Exercise input:
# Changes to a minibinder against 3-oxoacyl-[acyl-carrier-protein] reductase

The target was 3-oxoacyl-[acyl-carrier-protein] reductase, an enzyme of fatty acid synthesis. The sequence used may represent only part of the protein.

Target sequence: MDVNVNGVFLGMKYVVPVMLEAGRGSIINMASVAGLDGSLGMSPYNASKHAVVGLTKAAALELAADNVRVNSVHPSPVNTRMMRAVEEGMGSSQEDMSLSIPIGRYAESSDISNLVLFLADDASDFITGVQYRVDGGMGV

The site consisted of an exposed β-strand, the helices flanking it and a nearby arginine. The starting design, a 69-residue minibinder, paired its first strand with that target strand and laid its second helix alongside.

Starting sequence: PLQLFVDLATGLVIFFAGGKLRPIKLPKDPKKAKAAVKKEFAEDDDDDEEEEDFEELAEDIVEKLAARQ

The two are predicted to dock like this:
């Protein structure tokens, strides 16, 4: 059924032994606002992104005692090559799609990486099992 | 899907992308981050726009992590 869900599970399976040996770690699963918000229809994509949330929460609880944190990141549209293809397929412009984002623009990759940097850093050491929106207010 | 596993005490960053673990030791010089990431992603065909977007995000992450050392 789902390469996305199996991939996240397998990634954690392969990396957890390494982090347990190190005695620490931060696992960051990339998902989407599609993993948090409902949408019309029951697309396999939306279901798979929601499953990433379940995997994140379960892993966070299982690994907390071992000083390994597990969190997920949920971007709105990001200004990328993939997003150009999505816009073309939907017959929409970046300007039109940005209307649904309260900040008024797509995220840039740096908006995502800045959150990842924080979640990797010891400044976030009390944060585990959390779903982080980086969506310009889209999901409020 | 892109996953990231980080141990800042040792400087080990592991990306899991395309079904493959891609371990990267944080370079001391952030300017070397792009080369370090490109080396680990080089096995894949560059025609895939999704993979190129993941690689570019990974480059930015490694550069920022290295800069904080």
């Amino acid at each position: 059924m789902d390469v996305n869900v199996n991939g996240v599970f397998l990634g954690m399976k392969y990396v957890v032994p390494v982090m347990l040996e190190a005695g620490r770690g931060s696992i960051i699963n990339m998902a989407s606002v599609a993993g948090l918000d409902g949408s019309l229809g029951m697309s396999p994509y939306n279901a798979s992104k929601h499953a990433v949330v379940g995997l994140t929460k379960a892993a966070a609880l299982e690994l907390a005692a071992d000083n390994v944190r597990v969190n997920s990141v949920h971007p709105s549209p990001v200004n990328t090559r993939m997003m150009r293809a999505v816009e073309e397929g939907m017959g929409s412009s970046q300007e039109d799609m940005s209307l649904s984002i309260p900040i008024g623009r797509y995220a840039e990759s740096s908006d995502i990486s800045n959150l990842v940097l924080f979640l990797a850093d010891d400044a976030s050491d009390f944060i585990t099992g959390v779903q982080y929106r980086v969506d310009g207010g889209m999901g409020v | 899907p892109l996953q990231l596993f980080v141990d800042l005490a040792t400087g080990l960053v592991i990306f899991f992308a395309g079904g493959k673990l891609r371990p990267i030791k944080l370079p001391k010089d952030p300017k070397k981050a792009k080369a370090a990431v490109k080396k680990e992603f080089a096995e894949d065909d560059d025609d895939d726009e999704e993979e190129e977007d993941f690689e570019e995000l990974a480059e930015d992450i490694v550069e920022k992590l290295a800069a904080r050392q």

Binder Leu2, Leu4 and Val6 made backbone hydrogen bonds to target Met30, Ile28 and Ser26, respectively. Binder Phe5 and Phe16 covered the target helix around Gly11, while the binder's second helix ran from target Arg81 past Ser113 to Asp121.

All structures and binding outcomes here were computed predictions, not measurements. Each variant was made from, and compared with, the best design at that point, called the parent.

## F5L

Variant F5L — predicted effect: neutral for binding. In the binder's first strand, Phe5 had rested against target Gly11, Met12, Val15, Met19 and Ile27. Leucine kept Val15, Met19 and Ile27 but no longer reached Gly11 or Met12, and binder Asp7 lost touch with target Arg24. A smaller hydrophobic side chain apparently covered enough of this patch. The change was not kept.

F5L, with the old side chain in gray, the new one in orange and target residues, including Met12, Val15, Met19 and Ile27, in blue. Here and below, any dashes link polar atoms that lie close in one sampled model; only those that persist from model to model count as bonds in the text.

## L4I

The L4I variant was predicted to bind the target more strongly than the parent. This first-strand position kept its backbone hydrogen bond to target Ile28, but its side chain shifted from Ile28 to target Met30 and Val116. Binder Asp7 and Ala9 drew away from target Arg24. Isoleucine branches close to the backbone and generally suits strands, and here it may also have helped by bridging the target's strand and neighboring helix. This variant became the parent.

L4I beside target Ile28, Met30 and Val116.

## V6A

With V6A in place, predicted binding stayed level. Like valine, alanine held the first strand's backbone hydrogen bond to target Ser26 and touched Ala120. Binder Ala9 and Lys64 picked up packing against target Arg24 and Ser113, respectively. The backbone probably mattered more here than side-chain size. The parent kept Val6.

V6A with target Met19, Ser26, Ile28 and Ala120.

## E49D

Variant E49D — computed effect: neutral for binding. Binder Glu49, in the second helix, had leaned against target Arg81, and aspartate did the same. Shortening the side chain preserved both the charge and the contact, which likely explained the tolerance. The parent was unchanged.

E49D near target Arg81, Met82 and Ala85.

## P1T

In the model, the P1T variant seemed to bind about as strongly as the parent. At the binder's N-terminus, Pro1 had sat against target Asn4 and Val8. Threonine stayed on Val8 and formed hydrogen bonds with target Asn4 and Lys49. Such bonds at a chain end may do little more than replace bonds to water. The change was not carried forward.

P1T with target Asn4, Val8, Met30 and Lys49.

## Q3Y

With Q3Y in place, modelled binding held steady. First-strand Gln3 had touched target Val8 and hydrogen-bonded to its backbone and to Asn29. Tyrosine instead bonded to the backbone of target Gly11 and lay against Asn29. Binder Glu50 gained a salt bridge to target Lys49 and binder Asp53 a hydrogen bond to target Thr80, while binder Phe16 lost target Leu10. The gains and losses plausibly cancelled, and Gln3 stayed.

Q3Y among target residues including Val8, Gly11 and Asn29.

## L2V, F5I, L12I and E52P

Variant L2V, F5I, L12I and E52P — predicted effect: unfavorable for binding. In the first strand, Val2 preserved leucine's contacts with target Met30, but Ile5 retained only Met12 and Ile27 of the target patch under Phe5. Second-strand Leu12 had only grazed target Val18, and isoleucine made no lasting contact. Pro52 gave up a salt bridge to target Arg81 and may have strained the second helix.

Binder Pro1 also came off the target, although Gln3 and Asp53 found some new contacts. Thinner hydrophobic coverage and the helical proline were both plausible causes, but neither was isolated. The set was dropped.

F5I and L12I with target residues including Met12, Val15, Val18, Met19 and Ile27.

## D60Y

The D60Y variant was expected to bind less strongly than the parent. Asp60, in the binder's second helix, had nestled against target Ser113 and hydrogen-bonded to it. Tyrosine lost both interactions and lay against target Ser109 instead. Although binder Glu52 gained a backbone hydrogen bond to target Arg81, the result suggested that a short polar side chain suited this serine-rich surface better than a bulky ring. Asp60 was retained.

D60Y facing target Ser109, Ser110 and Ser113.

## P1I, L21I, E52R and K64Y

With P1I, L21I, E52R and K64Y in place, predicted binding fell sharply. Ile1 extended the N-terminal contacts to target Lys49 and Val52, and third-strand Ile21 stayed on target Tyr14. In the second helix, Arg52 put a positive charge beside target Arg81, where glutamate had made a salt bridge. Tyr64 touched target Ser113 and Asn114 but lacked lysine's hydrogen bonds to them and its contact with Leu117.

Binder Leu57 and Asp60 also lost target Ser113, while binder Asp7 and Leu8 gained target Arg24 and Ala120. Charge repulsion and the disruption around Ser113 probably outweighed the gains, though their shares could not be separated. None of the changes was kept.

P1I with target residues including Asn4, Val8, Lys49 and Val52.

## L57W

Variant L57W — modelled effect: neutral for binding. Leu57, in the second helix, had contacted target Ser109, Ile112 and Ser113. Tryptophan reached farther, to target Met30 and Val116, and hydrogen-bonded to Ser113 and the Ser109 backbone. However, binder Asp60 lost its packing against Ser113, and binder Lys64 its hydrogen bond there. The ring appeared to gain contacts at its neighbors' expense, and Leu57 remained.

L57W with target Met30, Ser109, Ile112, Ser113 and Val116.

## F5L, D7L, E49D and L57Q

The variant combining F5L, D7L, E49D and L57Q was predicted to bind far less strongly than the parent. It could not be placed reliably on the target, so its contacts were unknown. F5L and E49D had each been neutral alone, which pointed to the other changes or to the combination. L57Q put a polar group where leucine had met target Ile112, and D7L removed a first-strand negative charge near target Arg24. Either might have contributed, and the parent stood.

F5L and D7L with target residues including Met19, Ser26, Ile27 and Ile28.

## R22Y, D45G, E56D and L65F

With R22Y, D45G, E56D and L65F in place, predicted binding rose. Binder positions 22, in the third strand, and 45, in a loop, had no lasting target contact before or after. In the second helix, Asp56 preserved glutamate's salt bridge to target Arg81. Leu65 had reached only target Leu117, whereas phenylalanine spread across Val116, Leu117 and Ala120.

Work instructions: What is needed is every line from the beginning of the data up to and including the line with "The two are", given again word for word.

Answer to this exercise:
# Changes to a minibinder against 3-oxoacyl-[acyl-carrier-protein] reductase

The target was 3-oxoacyl-[acyl-carrier-protein] reductase, an enzyme of fatty acid synthesis. The sequence used may represent only part of the protein.

Target sequence: MDVNVNGVFLGMKYVVPVMLEAGRGSIINMASVAGLDGSLGMSPYNASKHAVVGLTKAAALELAADNVRVNSVHPSPVNTRMMRAVEEGMGSSQEDMSLSIPIGRYAESSDISNLVLFLADDASDFITGVQYRVDGGMGV

The site consisted of an exposed β-strand, the helices flanking it and a nearby arginine. The starting design, a 69-residue minibinder, paired its first strand with that target strand and laid its second helix alongside.

Starting sequence: PLQLFVDLATGLVIFFAGGKLRPIKLPKDPKKAKAAVKKEFAEDDDDDEEEEDFEELAEDIVEKLAARQ

The two are predicted to dock like this:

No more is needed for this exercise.